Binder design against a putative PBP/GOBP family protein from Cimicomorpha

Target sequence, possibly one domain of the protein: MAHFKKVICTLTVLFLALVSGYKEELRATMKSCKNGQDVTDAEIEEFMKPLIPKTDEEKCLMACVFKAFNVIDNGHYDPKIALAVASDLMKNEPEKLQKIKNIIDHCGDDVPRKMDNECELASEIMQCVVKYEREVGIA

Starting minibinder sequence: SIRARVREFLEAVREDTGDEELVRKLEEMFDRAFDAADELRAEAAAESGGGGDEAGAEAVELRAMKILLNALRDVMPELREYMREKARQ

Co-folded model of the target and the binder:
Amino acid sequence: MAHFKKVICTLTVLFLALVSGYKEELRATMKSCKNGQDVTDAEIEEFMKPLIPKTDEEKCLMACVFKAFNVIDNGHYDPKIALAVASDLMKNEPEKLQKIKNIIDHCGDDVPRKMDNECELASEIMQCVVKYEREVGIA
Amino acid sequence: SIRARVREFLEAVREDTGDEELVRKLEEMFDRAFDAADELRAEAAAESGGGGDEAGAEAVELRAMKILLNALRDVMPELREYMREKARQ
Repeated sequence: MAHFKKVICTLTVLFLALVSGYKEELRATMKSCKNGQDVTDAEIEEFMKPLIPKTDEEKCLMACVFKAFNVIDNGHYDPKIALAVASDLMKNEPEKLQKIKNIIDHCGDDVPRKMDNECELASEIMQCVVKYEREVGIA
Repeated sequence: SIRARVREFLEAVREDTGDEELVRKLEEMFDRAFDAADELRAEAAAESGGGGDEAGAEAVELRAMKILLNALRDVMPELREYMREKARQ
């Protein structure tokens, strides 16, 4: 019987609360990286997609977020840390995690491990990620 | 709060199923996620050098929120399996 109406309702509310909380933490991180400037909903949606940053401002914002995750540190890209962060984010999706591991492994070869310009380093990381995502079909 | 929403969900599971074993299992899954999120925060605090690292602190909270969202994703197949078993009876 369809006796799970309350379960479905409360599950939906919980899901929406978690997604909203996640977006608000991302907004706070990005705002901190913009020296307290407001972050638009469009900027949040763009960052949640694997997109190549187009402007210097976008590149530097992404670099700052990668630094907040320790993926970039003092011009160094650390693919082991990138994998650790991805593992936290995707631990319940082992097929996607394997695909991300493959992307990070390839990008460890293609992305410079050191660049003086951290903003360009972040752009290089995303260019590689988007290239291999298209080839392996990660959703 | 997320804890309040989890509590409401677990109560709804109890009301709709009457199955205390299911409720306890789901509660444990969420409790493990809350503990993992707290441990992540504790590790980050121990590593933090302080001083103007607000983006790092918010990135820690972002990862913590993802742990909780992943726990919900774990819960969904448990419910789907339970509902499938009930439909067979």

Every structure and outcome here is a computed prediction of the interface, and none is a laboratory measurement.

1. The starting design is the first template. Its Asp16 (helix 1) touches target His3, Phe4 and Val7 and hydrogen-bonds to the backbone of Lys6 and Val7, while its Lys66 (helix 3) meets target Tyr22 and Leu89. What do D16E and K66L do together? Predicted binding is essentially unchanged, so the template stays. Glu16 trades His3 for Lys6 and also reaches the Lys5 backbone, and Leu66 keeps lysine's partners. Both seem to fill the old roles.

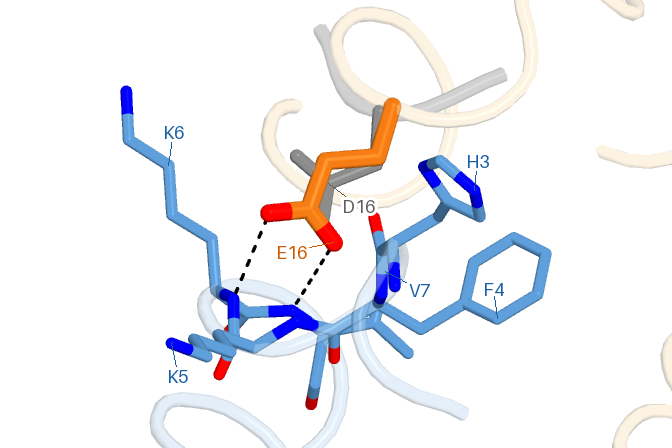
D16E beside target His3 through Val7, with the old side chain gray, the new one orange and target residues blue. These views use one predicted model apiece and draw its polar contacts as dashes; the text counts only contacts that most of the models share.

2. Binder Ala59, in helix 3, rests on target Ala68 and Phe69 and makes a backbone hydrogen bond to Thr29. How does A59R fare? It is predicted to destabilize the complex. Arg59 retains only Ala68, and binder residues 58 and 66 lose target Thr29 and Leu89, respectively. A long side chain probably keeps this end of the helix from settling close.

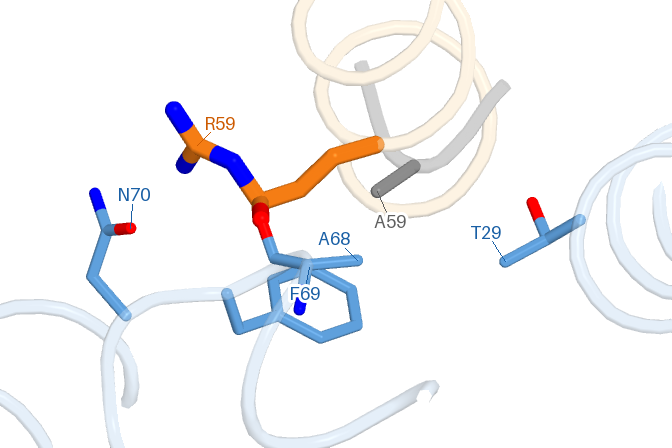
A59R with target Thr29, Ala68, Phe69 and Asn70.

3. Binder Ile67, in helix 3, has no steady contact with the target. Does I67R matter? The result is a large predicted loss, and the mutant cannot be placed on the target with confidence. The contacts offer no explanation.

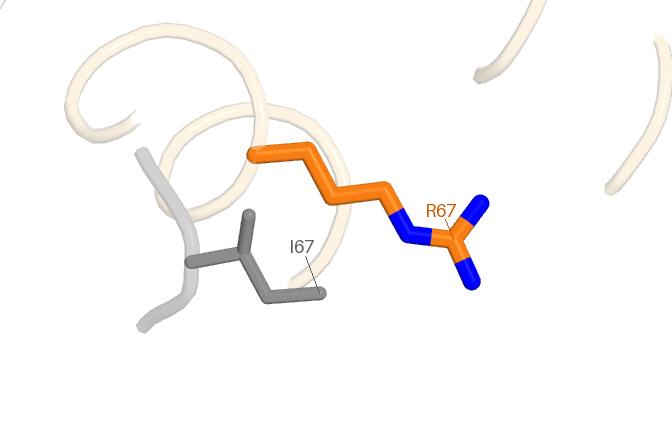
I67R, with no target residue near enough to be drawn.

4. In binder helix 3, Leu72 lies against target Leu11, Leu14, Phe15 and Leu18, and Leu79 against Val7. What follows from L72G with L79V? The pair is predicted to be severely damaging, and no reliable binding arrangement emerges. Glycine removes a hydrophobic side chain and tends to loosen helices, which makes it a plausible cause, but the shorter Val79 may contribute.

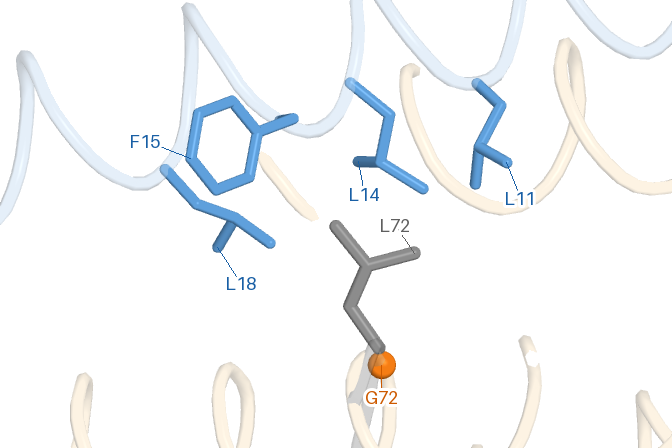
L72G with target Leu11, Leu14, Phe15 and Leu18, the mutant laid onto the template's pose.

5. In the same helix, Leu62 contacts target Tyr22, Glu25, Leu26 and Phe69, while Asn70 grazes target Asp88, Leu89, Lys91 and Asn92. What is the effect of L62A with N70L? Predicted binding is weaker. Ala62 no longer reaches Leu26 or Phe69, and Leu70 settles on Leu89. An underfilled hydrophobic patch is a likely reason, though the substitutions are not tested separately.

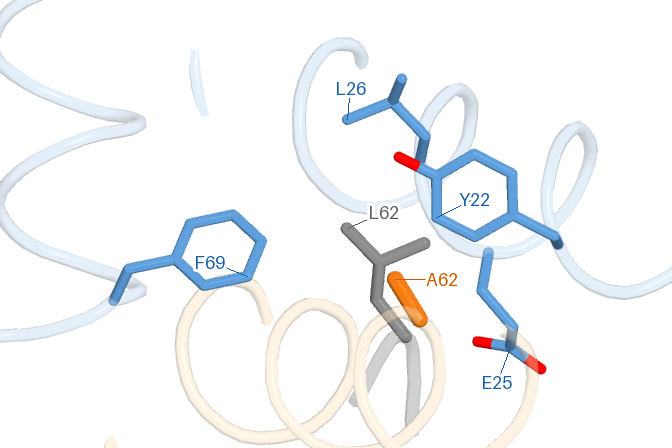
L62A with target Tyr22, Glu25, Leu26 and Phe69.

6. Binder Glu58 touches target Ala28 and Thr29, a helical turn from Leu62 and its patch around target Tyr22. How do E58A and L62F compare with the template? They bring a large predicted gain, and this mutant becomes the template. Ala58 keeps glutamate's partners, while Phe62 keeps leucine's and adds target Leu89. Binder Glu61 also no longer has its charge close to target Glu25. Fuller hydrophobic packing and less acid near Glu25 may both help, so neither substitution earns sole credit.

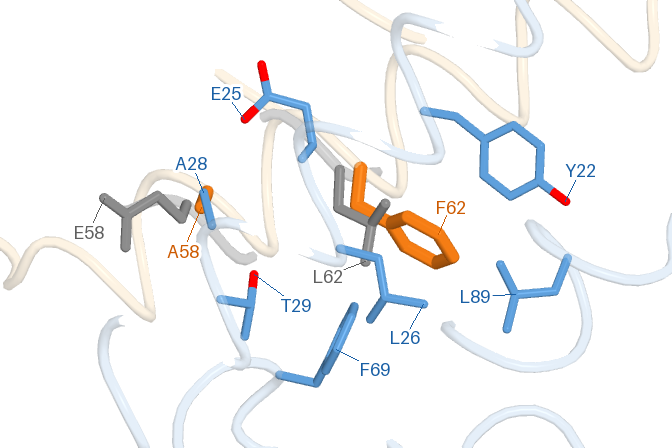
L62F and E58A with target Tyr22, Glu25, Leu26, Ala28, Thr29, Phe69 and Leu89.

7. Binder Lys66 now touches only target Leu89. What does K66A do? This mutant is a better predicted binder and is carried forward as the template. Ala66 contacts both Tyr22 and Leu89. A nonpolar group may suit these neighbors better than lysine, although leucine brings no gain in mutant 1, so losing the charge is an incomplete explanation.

****************

__EXERCISE BRIEF__
Where the string "model" appears in a line of the material above, count that line, and say only how many there are.

__RESPONSE__
2